*What you should do*. Make a verbatim copy of all the records. Skip every image.

*Material provided*.
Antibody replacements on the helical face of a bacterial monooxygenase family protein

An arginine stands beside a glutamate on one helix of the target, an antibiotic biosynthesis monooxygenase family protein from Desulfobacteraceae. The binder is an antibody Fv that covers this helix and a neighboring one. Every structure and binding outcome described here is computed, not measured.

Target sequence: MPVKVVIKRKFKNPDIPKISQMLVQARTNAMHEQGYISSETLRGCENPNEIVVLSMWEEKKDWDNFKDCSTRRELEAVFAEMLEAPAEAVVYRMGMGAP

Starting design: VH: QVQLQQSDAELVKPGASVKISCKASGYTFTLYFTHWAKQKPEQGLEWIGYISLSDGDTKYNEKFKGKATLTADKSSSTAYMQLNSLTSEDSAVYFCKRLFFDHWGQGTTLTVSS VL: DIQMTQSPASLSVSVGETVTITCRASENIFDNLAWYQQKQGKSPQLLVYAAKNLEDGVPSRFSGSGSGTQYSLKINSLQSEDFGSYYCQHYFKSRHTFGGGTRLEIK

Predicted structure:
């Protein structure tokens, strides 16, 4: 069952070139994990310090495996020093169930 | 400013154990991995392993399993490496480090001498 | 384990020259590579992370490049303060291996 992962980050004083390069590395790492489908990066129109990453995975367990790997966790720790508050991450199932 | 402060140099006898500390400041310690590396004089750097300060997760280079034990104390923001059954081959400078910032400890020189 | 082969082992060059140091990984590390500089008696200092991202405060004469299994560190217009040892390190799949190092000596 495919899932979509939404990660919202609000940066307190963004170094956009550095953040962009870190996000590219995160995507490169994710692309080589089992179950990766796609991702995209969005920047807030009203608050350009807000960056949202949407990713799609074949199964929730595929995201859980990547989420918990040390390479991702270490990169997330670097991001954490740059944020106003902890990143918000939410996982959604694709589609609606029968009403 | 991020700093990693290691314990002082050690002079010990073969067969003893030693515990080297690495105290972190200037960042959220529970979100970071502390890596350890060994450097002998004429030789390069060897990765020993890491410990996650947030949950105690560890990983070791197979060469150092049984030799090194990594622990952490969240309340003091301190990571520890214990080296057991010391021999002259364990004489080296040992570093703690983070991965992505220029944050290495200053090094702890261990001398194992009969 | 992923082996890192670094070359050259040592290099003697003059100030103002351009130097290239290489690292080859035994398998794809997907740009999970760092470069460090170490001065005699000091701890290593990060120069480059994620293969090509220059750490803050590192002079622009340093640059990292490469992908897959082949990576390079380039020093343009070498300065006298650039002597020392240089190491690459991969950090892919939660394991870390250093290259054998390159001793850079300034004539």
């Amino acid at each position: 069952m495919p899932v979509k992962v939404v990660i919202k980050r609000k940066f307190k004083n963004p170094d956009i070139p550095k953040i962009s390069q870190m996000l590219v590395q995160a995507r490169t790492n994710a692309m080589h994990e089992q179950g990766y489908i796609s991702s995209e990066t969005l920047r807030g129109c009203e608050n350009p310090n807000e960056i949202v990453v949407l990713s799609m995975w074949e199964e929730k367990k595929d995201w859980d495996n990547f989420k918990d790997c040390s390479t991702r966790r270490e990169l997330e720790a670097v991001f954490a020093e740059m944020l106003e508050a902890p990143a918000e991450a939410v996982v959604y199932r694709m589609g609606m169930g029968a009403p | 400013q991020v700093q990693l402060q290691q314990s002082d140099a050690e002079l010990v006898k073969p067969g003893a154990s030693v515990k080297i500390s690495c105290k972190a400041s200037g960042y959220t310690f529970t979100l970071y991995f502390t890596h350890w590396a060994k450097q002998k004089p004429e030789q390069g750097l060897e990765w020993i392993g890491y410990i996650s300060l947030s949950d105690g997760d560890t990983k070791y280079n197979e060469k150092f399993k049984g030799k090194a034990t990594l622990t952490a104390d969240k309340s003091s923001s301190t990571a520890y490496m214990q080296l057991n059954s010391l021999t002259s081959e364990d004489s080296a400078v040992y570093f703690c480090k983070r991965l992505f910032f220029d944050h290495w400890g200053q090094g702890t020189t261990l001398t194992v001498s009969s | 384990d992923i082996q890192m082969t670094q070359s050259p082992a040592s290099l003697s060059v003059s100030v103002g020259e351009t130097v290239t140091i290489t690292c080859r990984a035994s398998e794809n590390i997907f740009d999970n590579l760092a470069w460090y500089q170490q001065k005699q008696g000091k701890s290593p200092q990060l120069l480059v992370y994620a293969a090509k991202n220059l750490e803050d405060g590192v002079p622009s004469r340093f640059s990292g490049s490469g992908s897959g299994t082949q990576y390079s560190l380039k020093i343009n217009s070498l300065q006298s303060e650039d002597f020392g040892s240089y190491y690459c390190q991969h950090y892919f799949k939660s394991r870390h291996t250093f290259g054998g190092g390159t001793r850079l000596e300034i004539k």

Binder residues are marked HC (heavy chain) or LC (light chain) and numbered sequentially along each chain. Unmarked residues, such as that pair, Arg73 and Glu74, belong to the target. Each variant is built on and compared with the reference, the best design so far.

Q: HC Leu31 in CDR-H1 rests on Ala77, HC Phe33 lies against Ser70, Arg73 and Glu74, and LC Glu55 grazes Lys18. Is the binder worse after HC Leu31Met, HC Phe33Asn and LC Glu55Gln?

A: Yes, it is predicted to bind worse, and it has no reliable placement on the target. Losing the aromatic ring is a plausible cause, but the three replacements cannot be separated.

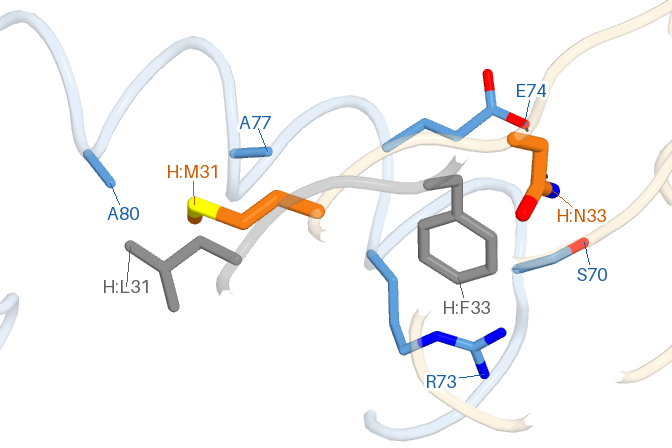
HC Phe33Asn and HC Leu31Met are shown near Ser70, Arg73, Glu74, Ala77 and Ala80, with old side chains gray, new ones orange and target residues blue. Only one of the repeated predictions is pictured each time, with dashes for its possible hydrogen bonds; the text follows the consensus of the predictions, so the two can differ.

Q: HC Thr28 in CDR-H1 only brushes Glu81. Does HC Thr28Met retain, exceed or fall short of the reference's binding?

*Task response*.
Antibody replacements on the helical face of a bacterial monooxygenase family protein

An arginine stands beside a glutamate on one helix of the target, an antibiotic biosynthesis monooxygenase family protein from Desulfobacteraceae. The binder is an antibody Fv that covers this helix and a neighboring one. Every structure and binding outcome described here is computed, not measured.

Target sequence: MPVKVVIKRKFKNPDIPKISQMLVQARTNAMHEQGYISSETLRGCENPNEIVVLSMWEEKKDWDNFKDCSTRRELEAVFAEMLEAPAEAVVYRMGMGAP

Starting design: VH: QVQLQQSDAELVKPGASVKISCKASGYTFTLYFTHWAKQKPEQGLEWIGYISLSDGDTKYNEKFKGKATLTADKSSSTAYMQLNSLTSEDSAVYFCKRLFFDHWGQGTTLTVSS VL: DIQMTQSPASLSVSVGETVTITCRASENIFDNLAWYQQKQGKSPQLLVYAAKNLEDGVPSRFSGSGSGTQYSLKINSLQSEDFGSYYCQHYFKSRHTFGGGTRLEIK

Predicted structure:
């Protein structure tokens, strides 16, 4: 069952070139994990310090495996020093169930 | 400013154990991995392993399993490496480090001498 | 384990020259590579992370490049303060291996 992962980050004083390069590395790492489908990066129109990453995975367990790997966790720790508050991450199932 | 402060140099006898500390400041310690590396004089750097300060997760280079034990104390923001059954081959400078910032400890020189 | 082969082992060059140091990984590390500089008696200092991202405060004469299994560190217009040892390190799949190092000596 495919899932979509939404990660919202609000940066307190963004170094956009550095953040962009870190996000590219995160995507490169994710692309080589089992179950990766796609991702995209969005920047807030009203608050350009807000960056949202949407990713799609074949199964929730595929995201859980990547989420918990040390390479991702270490990169997330670097991001954490740059944020106003902890990143918000939410996982959604694709589609609606029968009403 | 991020700093990693290691314990002082050690002079010990073969067969003893030693515990080297690495105290972190200037960042959220529970979100970071502390890596350890060994450097002998004429030789390069060897990765020993890491410990996650947030949950105690560890990983070791197979060469150092049984030799090194990594622990952490969240309340003091301190990571520890214990080296057991010391021999002259364990004489080296040992570093703690983070991965992505220029944050290495200053090094702890261990001398194992009969 | 992923082996890192670094070359050259040592290099003697003059100030103002351009130097290239290489690292080859035994398998794809997907740009999970760092470069460090170490001065005699000091701890290593990060120069480059994620293969090509220059750490803050590192002079622009340093640059990292490469992908897959082949990576390079380039020093343009070498300065006298650039002597020392240089190491690459991969950090892919939660394991870390250093290259054998390159001793850079300034004539």
């Amino acid at each position: 069952m495919p899932v979509k992962v939404v990660i919202k980050r609000k940066f307190k004083n963004p170094d956009i070139p550095k953040i962009s390069q870190m996000l590219v590395q995160a995507r490169t790492n994710a692309m080589h994990e089992q179950g990766y489908i796609s991702s995209e990066t969005l920047r807030g129109c009203e608050n350009p310090n807000e960056i949202v990453v949407l990713s799609m995975w074949e199964e929730k367990k595929d995201w859980d495996n990547f989420k918990d790997c040390s390479t991702r966790r270490e990169l997330e720790a670097v991001f954490a020093e740059m944020l106003e508050a902890p990143a918000e991450a939410v996982v959604y199932r694709m589609g609606m169930g029968a009403p | 400013q991020v700093q990693l402060q290691q314990s002082d140099a050690e002079l010990v006898k073969p067969g003893a154990s030693v515990k080297i500390s690495c105290k972190a400041s200037g960042y959220t310690f529970t979100l970071y991995f502390t890596h350890w590396a060994k450097q002998k004089p004429e030789q390069g750097l060897e990765w020993i392993g890491y410990i996650s300060l947030s949950d105690g997760d560890t990983k070791y280079n197979e060469k150092f399993k049984g030799k090194a034990t990594l622990t952490a104390d969240k309340s003091s923001s301190t990571a520890y490496m214990q080296l057991n059954s010391l021999t002259s081959e364990d004489s080296a400078v040992y570093f703690c480090k983070r991965l992505f910032f220029d944050h290495w400890g200053q090094g702890t020189t261990l001398t194992v001498s009969s | 384990d992923i082996q890192m082969t670094q070359s050259p082992a040592s290099l003697s060059v003059s100030v103002g020259e351009t130097v290239t140091i290489t690292c080859r990984a035994s398998e794809n590390i997907f740009d999970n590579l760092a470069w460090y500089q170490q001065k005699q008696g000091k701890s290593p200092q990060l120069l480059v992370y994620a293969a090509k991202n220059l750490e803050d405060g590192v002079p622009s004469r340093f640059s990292g490049s490469g992908s897959g299994t082949q990576y390079s560190l380039k020093i343009n217009s070498l300065q006298s303060e650039d002597f020392g040892s240089y190491y690459c390190q991969h950090y892919f799949k939660s394991r870390h291996t250093f290259g054998g190092g390159t001793r850079l000596e300034i004539k």

Binder residues are marked HC (heavy chain) or LC (light chain) and numbered sequentially along each chain. Unmarked residues, such as that pair, Arg73 and Glu74, belong to the target. Each variant is built on and compared with the reference, the best design so far.

Q: HC Leu31 in CDR-H1 rests on Ala77, HC Phe33 lies against Ser70, Arg73 and Glu74, and LC Glu55 grazes Lys18. Is the binder worse after HC Leu31Met, HC Phe33Asn and LC Glu55Gln?

A: Yes, it is predicted to bind worse, and it has no reliable placement on the target. Losing the aromatic ring is a plausible cause, but the three replacements cannot be separated.

HC Phe33Asn and HC Leu31Met are shown near Ser70, Arg73, Glu74, Ala77 and Ala80, with old side chains gray, new ones orange and target residues blue. Only one of the repeated predictions is pictured each time, with dashes for its possible hydrogen bonds; the text follows the consensus of the predictions, so the two can differ.

Q: HC Thr28 in CDR-H1 only brushes Glu81. Does HC Thr28Met retain, exceed or fall short of the reference's binding?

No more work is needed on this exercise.